雀洺在旁看她周身笼罩着低气压,只当她在为小凤凰的事忧心,便劝她索性想个办法把凤凰蛋从女人肚子里取出来,反正人族的死活本就不值一提,只要小凤凰安然无事便好。
花尽染虽不想承认,但此刻她的确已狠不下心让这人族去死。
这人是很阴险、自私、卑鄙且不可理喻,可她肚子里毕竟有自己的孩子。若她肯留在扶桑之巅将孩子孵化,其余的事,自己或许也不是不能纵着她。
花尽染想到此处,不由得抿紧了薄唇。
转眸看向雀洺,“你说,我好看吗?”
雀洺愣了一瞬,随即肃然道:“少主乃凤凰血脉、妖皇子嗣,天上地上独一无二。您的容貌,就是扶桑之巅的太阳,也不及您耀目。”
花尽染闻言,只淡淡颔首。
随即垂眸看向怀中人静谧的睡颜,心中瞬间了然,她方才那样肆意妄为、胡言乱语,不过是被自己迷住了。

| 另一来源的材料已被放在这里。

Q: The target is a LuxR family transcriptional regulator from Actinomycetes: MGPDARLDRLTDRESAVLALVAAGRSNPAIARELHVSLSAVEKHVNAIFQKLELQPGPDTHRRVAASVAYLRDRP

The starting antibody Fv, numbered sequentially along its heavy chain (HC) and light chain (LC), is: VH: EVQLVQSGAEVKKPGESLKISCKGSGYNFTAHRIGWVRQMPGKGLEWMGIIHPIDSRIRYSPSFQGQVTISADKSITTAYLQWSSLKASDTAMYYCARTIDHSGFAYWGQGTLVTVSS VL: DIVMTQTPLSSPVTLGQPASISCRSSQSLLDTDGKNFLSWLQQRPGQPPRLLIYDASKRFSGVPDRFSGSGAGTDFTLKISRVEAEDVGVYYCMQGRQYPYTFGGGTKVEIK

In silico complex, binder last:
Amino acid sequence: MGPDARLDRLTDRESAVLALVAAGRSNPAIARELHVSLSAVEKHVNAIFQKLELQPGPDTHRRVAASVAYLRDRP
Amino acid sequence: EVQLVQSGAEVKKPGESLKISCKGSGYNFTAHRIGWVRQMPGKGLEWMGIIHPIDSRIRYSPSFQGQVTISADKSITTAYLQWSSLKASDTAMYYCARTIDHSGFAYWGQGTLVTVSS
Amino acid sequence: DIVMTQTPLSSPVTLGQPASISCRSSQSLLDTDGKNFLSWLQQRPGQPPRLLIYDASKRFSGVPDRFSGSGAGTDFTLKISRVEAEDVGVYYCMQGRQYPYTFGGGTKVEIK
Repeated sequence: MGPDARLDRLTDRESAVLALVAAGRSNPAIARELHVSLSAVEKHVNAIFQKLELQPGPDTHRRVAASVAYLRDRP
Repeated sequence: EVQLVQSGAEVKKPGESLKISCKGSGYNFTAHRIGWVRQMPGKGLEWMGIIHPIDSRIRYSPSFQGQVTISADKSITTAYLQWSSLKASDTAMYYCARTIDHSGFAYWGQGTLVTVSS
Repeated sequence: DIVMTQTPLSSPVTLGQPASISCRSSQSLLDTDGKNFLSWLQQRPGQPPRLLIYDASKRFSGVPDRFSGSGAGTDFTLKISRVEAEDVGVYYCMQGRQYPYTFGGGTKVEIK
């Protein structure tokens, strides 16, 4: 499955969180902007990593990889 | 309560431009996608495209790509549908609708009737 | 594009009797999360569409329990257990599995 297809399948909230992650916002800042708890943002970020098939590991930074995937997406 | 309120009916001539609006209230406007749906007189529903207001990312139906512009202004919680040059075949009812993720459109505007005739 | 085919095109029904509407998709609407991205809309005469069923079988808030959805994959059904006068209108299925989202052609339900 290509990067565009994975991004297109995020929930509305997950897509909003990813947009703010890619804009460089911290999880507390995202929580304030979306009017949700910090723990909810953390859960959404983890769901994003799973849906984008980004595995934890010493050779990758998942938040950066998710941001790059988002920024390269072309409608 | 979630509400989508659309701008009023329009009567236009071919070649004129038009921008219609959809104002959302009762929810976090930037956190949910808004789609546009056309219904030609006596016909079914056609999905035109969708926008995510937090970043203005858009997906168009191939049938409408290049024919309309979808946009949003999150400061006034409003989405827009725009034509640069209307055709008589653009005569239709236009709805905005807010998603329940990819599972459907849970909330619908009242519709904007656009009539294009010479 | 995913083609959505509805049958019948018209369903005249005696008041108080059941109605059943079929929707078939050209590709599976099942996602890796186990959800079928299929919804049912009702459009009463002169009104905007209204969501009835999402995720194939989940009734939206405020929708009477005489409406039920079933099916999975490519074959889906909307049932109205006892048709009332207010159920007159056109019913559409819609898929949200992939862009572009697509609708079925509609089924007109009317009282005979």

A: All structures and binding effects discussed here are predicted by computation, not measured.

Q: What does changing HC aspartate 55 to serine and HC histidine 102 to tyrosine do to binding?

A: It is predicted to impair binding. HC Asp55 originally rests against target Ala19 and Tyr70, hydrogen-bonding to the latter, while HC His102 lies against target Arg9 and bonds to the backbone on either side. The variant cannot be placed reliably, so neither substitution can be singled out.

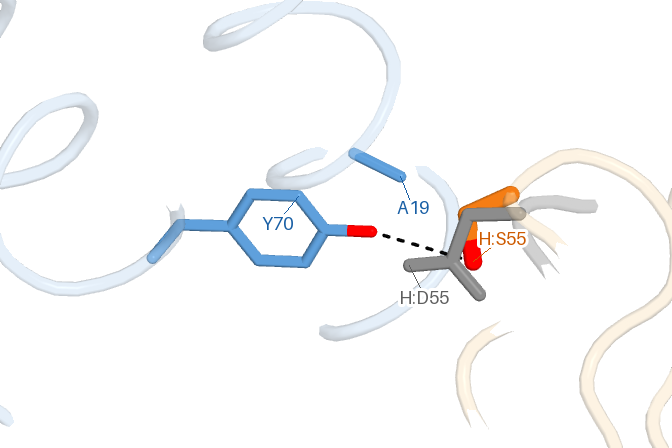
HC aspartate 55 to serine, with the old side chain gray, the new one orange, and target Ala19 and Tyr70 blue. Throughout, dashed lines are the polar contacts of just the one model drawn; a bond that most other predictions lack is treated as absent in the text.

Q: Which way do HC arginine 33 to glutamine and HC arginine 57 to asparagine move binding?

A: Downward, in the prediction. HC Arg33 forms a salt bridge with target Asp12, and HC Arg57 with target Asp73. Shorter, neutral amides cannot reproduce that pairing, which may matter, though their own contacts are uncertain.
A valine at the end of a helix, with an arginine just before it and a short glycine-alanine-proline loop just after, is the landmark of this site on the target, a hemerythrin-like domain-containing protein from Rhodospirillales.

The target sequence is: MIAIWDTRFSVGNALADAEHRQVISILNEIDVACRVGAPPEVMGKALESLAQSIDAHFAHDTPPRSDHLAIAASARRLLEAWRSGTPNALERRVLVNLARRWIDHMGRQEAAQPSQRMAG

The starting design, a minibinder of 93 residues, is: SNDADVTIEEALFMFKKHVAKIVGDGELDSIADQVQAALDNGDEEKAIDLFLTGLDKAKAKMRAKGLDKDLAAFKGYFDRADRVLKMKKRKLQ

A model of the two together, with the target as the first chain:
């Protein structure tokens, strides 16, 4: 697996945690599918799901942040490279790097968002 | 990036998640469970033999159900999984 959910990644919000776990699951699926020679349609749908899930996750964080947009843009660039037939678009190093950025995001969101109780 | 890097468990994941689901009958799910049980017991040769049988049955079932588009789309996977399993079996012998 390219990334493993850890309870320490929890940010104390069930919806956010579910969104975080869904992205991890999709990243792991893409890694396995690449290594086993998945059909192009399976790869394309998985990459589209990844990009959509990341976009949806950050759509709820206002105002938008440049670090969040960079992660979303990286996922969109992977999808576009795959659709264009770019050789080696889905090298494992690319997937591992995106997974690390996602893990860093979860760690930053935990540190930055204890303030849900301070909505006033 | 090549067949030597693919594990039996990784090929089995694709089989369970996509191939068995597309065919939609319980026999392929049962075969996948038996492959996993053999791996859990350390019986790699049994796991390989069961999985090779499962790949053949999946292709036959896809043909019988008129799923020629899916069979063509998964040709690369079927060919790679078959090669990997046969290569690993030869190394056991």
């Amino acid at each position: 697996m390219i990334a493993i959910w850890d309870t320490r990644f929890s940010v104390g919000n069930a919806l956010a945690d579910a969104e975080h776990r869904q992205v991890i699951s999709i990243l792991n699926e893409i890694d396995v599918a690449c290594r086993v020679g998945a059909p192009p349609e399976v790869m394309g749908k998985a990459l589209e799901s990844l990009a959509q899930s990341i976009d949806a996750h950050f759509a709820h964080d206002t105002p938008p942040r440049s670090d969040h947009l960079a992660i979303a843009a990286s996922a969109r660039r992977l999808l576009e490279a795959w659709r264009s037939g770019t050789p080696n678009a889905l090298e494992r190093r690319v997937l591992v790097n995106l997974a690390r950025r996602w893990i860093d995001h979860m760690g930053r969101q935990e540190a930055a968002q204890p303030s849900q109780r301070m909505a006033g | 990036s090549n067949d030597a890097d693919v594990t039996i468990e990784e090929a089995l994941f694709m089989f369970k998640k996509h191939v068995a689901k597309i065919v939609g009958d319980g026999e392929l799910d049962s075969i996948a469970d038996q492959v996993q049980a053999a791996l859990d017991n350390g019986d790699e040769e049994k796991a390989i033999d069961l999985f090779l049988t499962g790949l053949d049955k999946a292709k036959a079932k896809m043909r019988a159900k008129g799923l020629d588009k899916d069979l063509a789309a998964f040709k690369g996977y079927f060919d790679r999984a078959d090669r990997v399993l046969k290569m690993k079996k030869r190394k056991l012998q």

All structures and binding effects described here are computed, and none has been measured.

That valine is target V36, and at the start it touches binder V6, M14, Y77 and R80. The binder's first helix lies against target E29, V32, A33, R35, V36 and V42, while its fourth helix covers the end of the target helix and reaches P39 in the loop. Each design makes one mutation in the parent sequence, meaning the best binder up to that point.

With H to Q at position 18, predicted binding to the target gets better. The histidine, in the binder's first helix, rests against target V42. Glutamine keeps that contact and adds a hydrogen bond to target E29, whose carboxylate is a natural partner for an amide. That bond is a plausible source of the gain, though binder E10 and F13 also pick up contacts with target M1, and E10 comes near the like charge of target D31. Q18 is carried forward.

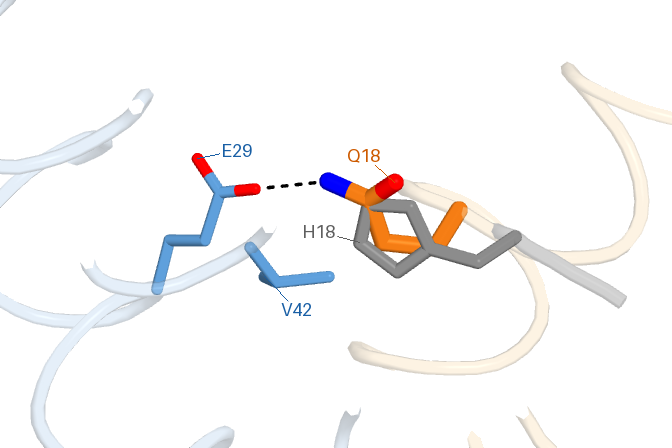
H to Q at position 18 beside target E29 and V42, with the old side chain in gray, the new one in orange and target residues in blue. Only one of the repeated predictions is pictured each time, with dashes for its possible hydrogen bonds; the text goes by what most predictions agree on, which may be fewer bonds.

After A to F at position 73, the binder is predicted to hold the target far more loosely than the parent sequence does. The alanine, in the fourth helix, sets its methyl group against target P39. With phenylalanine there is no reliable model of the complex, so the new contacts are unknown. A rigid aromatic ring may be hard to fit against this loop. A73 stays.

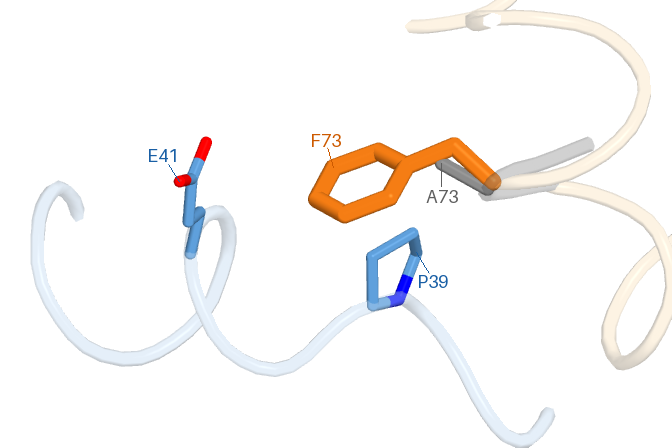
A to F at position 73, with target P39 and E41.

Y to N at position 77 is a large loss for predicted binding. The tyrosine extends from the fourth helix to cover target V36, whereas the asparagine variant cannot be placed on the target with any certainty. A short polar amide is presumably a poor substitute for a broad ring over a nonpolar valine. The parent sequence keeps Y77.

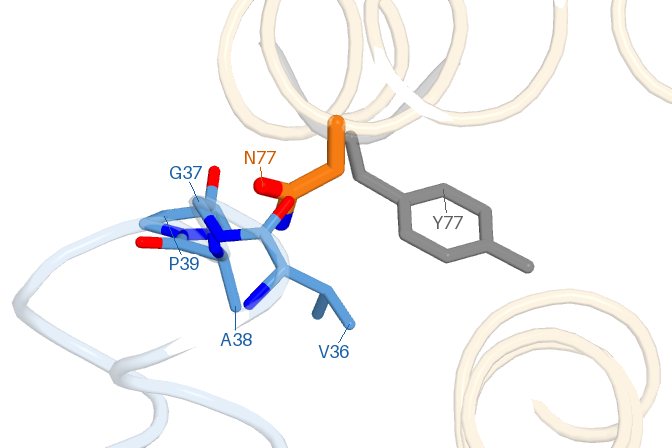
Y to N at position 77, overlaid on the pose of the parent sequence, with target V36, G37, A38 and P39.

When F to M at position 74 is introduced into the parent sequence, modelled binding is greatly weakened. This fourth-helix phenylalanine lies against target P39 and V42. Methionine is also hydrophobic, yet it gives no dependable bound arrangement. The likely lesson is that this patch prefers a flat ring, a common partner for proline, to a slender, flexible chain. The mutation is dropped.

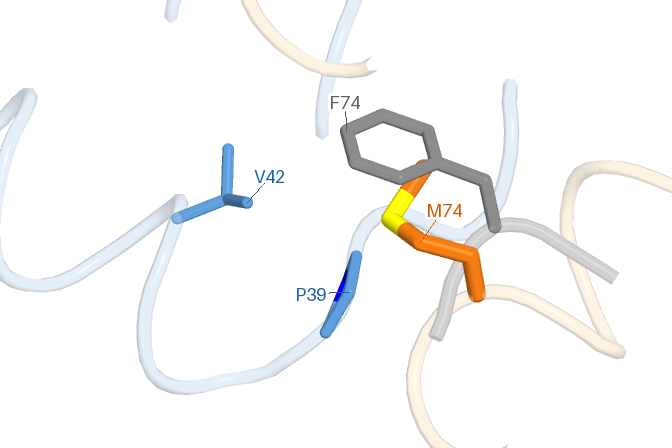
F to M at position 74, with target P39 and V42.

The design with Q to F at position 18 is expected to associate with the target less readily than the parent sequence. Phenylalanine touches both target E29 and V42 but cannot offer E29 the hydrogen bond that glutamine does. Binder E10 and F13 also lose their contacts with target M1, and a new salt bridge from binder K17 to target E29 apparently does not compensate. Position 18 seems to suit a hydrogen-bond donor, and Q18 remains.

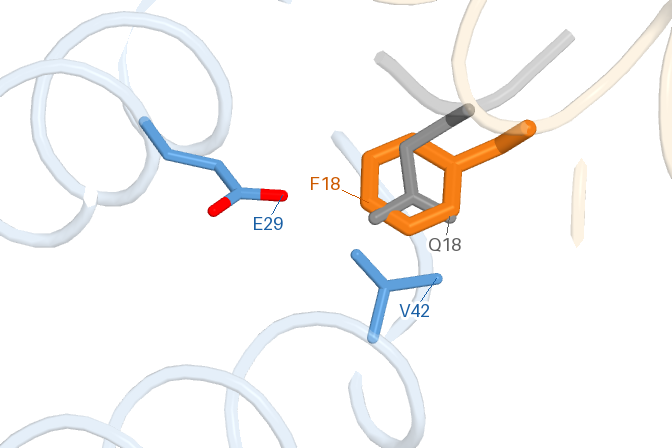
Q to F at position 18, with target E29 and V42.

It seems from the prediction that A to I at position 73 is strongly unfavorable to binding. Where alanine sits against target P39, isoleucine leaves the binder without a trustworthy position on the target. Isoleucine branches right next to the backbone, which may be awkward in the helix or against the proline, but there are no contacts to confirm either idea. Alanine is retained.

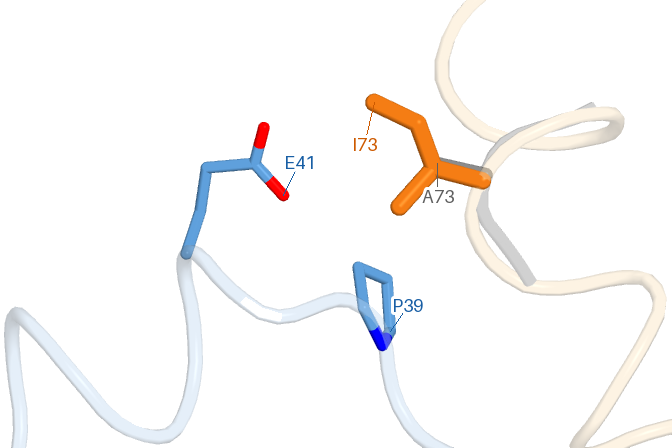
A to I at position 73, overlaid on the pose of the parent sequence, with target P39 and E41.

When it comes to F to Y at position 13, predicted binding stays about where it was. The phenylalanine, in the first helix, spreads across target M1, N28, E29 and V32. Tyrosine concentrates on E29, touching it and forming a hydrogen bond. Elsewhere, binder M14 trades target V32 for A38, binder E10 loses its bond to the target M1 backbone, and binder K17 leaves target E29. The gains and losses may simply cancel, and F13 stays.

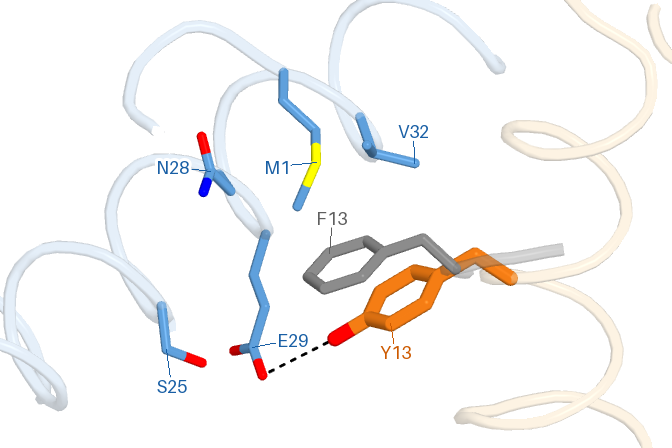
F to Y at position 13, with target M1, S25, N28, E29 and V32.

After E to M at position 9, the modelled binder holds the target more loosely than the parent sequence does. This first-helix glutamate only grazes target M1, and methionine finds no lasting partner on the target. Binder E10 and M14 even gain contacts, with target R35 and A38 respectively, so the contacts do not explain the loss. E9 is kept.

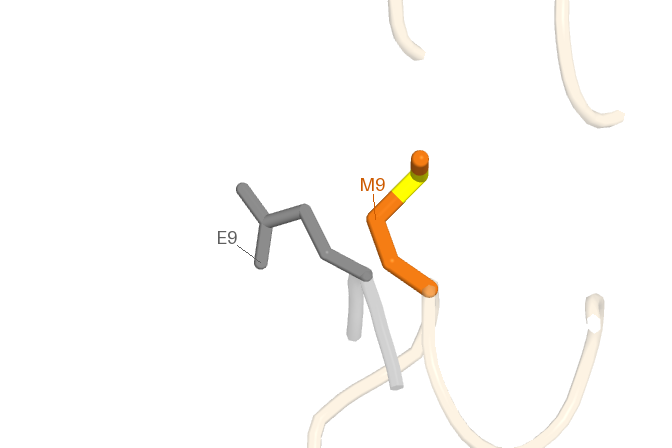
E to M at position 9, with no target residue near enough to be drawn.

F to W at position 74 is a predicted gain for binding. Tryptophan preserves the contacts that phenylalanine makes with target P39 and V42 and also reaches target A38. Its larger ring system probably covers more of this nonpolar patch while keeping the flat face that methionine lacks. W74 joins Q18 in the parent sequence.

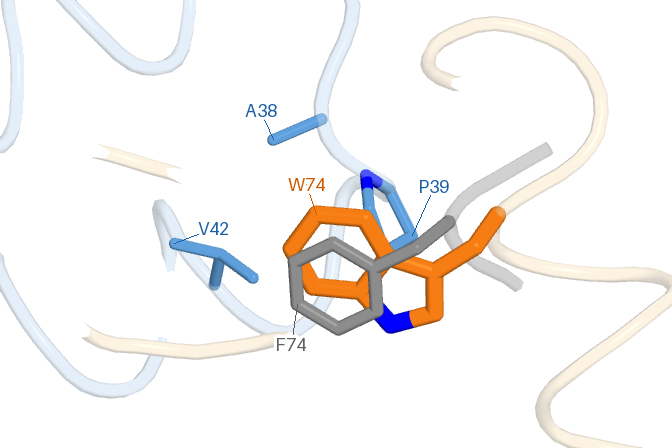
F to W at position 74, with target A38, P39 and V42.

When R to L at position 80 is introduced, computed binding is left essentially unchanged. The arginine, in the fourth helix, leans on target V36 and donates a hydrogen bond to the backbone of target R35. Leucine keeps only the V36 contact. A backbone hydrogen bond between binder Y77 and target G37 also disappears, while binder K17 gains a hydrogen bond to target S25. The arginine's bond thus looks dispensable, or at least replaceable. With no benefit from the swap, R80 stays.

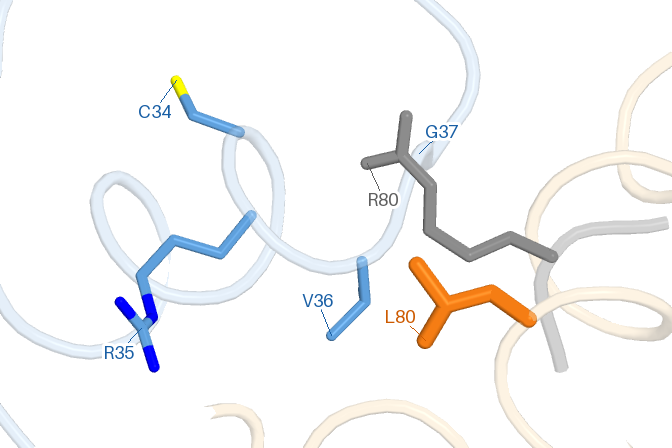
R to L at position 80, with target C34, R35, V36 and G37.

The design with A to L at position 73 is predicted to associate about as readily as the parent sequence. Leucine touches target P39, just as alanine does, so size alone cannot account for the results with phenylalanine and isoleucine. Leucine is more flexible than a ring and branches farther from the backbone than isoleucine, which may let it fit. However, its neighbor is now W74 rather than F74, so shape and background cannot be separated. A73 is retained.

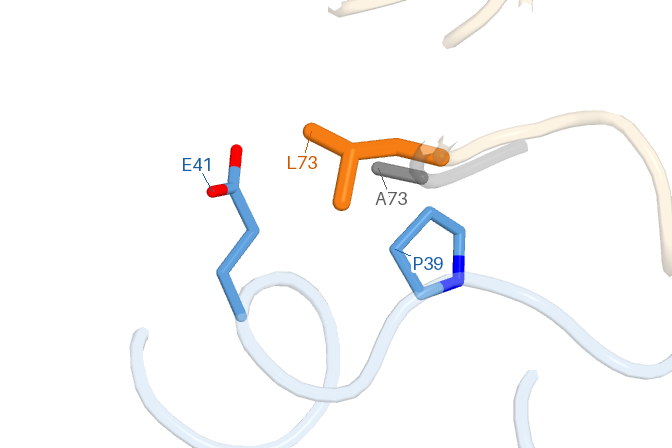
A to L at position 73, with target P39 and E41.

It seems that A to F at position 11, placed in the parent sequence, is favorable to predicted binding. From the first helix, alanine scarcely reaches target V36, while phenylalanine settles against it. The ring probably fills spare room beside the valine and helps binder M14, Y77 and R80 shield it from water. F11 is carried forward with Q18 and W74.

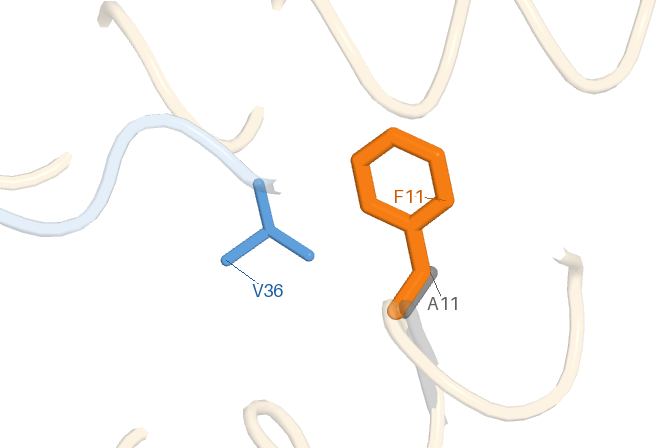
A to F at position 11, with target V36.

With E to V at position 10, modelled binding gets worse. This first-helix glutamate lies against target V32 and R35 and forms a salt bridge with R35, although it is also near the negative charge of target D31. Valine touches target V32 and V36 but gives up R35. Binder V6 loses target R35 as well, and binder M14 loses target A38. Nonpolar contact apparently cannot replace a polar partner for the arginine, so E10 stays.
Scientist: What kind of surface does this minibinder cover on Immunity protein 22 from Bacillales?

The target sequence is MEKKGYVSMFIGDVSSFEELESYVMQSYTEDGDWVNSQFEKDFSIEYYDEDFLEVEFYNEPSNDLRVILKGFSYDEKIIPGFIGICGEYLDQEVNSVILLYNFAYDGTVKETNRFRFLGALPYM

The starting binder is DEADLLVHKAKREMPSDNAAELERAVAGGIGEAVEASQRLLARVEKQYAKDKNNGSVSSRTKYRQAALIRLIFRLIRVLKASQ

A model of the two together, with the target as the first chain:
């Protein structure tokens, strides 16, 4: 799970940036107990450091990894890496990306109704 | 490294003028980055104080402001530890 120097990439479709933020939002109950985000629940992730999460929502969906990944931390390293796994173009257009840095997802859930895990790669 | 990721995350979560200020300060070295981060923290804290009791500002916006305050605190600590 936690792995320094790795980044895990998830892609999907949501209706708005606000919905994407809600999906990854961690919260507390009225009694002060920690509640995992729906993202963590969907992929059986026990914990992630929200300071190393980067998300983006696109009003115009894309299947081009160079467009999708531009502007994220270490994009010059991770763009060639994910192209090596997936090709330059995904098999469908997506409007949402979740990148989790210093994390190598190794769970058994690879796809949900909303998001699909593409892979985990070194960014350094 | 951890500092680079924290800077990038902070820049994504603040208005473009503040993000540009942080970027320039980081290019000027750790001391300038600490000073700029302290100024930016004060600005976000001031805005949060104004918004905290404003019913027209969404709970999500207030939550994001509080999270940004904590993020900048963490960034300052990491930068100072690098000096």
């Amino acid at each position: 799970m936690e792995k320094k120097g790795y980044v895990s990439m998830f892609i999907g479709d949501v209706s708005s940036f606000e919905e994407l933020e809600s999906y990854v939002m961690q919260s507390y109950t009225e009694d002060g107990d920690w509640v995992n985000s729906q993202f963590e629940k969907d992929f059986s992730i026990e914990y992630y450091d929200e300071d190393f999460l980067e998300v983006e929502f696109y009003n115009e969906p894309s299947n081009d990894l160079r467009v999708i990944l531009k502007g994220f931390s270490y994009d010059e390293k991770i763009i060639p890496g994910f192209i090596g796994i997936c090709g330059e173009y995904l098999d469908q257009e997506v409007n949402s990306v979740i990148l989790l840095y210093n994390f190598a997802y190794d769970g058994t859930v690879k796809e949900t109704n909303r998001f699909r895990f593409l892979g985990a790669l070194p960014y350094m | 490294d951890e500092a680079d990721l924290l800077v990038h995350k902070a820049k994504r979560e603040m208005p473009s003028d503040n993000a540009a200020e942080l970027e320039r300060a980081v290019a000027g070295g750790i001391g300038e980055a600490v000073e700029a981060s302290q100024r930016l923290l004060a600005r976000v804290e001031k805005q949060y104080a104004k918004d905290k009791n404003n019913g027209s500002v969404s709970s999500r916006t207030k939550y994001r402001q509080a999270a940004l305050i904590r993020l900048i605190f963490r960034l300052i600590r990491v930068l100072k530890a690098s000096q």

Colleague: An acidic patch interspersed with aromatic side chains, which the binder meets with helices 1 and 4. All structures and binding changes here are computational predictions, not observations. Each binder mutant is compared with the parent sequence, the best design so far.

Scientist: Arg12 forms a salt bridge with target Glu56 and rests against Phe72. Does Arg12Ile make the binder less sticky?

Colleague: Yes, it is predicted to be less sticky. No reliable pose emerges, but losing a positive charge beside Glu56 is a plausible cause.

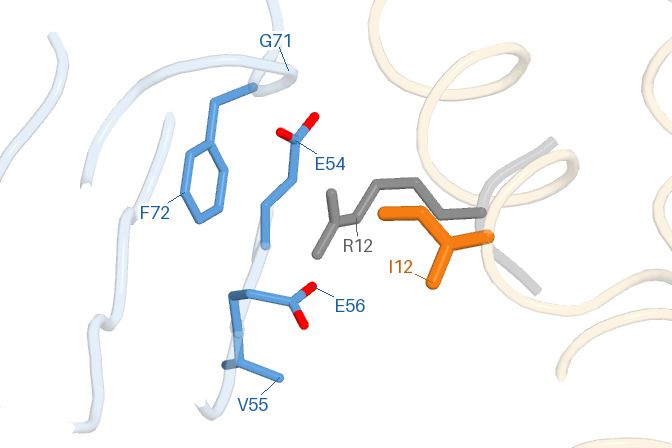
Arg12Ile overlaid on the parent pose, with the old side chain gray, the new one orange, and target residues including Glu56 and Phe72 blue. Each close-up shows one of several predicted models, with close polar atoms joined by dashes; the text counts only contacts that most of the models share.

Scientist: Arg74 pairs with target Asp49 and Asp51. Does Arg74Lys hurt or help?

花尽染唇角不自觉轻轻一扬,脸上露出一个极其温柔的笑容,一扫方才的冷硬。
雀洺看呆了。
这是铁树开花了吗?她家少主为什么要对那个人族笑得那么开心?!
花尽染并不在意雀洺的惊讶,她将睡着的沈玉妍抱到树上的巢穴,安置妥当,命雀洺看住了,这才去见妖皇母亲。
妖皇已经十分年迈,距离下一次涅槃近在咫尺。这些年来,妖族大半事务都移交给了花尽染,但每逢要事,花尽染仍会禀告于她。
尤其是此次凤凰蛋失窃,母亲一直牵挂于心,她想尽快告诉母亲,让她安心。
妖皇听闻凤凰蛋失而复得,确实安心了,随后得知凤凰蛋在一个人族女子的胞宫内,复又皱起了眉头。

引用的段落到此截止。